Eux aussi potentiellement dans l’antichambre, Matt Wallace, aux portes de la Ryder 2018 au Golf National, et Aaron Rai n’ont pas convaincu à Abu Dhabi. Le premier a perdu deux de ses matches (dont le simple face à Antoine Rozner sur un putt manqué d’un peu plus d’un mètre au 18) et n’a ramené au final qu’un point et demi. Ses difficultés en double, notamment au putting, ont interpellé. Il est à ce titre le représentant de la Team GB&I à afficher le moins bon solde de points : 1,5 ! A partir de là, sa 4e place au ranking européen ne lui assure pas forcément un laisser-passer pour New York. Quant au second, pourtant 22e joueur mondial et récent vainqueur sur le PGA Tour (en août au Wyndham Championship), il n’a pas offert les meilleures garanties (sur son putting et son jeu de fer notamment), étant même rattrapé lui aussi sur le 18 par un pourtant fantomatique Ramus Højgaard.

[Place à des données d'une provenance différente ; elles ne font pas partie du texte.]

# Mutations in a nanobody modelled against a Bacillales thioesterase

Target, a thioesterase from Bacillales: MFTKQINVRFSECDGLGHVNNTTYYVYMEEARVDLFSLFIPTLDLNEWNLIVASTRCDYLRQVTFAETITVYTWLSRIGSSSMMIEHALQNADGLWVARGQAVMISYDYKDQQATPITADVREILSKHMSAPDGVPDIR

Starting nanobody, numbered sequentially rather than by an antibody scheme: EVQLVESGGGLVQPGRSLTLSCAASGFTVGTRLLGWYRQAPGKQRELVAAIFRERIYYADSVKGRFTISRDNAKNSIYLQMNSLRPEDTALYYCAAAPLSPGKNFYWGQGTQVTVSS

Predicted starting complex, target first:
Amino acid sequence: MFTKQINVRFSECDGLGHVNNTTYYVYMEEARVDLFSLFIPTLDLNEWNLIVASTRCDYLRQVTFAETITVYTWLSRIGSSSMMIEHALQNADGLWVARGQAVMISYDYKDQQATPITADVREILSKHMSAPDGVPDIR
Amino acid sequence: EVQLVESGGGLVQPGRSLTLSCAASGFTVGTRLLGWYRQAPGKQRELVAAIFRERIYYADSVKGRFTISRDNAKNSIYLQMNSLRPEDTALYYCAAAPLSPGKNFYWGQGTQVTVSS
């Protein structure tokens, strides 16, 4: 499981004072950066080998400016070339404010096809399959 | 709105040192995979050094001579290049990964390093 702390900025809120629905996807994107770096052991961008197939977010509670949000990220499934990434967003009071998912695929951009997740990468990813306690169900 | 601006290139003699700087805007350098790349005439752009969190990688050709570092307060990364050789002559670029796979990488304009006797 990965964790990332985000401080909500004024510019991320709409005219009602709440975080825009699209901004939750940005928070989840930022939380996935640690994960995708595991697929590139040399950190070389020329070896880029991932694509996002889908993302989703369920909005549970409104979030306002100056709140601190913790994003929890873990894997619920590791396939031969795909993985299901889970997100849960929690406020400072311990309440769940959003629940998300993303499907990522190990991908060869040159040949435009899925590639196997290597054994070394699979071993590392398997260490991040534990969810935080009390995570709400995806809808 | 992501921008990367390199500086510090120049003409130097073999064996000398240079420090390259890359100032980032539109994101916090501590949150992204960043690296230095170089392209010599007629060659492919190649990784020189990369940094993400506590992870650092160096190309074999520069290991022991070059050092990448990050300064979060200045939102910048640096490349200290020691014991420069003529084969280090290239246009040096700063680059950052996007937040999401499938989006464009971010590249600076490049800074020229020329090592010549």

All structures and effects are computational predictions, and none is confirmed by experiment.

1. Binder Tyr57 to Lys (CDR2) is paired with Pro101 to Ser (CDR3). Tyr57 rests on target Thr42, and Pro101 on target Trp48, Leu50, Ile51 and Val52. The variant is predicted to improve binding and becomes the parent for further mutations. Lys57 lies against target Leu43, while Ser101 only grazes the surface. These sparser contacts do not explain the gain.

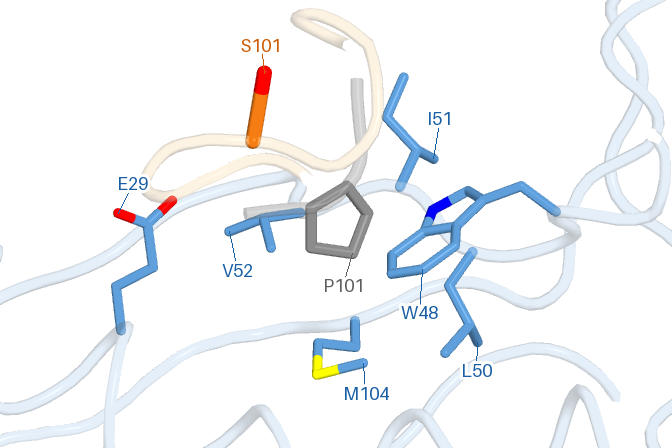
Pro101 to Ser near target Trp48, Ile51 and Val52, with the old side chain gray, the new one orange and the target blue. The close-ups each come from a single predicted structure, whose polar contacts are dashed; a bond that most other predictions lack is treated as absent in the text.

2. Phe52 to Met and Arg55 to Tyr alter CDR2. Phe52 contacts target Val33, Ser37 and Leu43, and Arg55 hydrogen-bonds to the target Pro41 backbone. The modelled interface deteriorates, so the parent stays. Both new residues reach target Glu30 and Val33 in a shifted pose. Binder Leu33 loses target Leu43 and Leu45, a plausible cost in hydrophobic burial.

Tom McKibbin, LIV or not LIV ?
Vainqueur dans ses trois matches en Fourballs puis en Foursomes, le Nord-Irlandais, 22 ans, s’est incliné 1 down en simple face à Matteo Manassero, l’un des maillons faibles des Continentaux. Promu sur le PGA Tour, son avenir s’annonce radieux, d’autant qu’il a pour atout de compter comme mentor un certain Rory McIlroy… Ils sont tous les deux membres à l’Holywood Golf Club, près de Belfast. Mais le lauréat de l’European Open en 2023 est, parait-il, devenu la cible de Jon Rahm et de son équipe sur le LIV Golf, Légion XIII. Un départ sur le Tour dissident pourrait sceller son destin en Ryder Cup. Osera-t-il franchir le pas ?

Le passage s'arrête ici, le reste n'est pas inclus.